Han pasado décadas, y aún
quedan secuelas de la guerra de Vietnam -¿qué no quedarán de otras más
recientes?-. Hablamos de guerras y pensamos en los que han muerto. Junto a
ellos, también mueren muchas otras cosas, como son los principios y valores de
vida.
Una de las principales
víctimas de la guerra es la pobreza. Los estados nunca invierten en la
rehabilitación de sus pobres lo que gastan en material bélico.
Justamente en los Estados
Unidos, mientras libraba la famosa guerra en Vietnam, crecían los guetos de afroamericanos
en las ciudades del país. Y en paralelo, los problemas derivados de la
inseguridad, las tensiones raciales, la desigualdad real de derechos, en él ámbito
laboral… circunstancias que también van a dejar su huellas en desequilibrios
sociales y emocionales de toda la sociedad. Los mismos efectos, con las características
peculiares de cada caso, se han ido y se irán percibiendo tras cada conflicto bélico.
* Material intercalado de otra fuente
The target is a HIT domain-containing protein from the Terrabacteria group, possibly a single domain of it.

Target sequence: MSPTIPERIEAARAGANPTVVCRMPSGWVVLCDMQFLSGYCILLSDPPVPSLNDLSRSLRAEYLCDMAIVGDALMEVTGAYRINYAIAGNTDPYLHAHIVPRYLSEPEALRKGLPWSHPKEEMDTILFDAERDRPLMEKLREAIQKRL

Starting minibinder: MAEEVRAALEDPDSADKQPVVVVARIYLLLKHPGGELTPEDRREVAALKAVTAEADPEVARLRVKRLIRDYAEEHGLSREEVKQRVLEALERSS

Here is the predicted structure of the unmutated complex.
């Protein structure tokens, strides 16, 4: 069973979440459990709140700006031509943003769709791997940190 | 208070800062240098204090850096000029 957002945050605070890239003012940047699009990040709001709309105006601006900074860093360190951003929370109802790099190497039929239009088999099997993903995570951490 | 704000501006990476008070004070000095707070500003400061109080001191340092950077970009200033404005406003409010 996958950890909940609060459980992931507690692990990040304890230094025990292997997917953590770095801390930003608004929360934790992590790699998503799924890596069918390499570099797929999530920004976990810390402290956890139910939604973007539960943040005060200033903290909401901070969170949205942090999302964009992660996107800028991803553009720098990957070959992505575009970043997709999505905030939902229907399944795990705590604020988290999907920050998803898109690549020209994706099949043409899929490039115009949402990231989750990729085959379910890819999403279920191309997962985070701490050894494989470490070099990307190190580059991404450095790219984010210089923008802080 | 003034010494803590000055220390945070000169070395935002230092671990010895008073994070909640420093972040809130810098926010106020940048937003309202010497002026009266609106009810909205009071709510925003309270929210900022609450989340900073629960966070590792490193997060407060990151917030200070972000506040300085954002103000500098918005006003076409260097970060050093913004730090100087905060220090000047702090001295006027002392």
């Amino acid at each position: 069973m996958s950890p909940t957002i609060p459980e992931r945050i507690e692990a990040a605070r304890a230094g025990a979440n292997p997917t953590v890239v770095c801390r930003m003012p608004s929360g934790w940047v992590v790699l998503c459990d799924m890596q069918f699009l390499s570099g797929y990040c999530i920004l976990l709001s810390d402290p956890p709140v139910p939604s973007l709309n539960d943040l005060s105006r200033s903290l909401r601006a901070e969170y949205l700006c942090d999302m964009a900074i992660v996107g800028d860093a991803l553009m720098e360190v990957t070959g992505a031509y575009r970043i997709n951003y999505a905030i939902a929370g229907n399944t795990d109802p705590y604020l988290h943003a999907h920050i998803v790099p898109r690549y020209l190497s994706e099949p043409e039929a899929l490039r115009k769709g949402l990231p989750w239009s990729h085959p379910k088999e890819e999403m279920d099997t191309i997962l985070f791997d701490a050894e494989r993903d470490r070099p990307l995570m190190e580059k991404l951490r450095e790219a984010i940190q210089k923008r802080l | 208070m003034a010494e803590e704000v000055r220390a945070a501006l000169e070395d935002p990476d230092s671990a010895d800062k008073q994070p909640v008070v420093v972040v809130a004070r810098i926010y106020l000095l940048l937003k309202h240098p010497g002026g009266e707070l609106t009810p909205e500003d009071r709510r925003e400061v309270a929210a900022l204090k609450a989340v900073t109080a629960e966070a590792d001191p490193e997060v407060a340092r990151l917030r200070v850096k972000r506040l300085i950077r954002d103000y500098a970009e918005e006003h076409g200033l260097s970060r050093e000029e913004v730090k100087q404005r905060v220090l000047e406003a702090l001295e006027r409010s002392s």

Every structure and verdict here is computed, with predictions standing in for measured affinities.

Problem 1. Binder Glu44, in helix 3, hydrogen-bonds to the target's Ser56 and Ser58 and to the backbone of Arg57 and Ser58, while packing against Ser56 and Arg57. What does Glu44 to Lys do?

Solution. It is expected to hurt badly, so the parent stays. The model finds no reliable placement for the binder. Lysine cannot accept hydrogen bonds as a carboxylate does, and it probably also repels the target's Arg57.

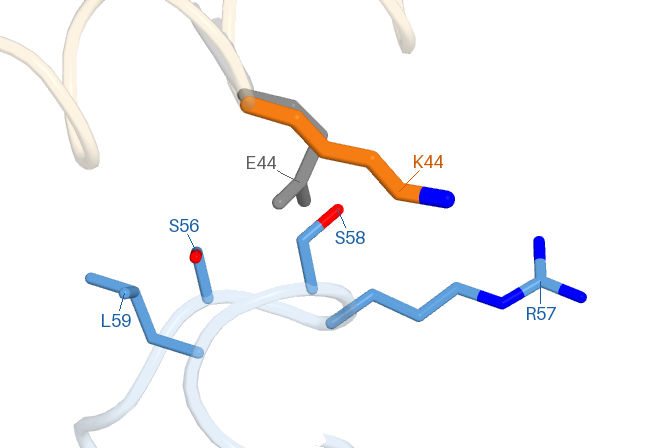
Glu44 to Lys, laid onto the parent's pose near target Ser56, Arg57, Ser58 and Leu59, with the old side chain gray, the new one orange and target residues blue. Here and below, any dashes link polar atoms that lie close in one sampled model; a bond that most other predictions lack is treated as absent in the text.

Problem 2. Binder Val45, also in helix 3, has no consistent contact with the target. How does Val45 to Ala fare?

Mientras tanto, los políticos
ignoran esta injusticia estructural y prefieren optar por el método liberal de
resolver los problemas: se limitan a bajar las tasas de los impuestos a los
ricos y privatizar los servicios sociales. A estas alturas, debería quedar patente
que sin la solución de los desequilibrios estructurales la espiral seguirá
creciendo. El poder ya no puede legítimamente demandar la obediencia a sus
miembros más desfavorecidos. En esas condiciones, incluso la participación democrática
queda cuestionada.
La conclusión que Martin Luther King entresaca de este tema, y
que esté blog hace suya, parece aun vidente: Nunca más abalaré con mi voto la
violencia contra los oprimidos. Antes deberé exigir responsabilidades al mayor
patrocinador de la violencia en el mundo actual cuál es mi propio gobierno.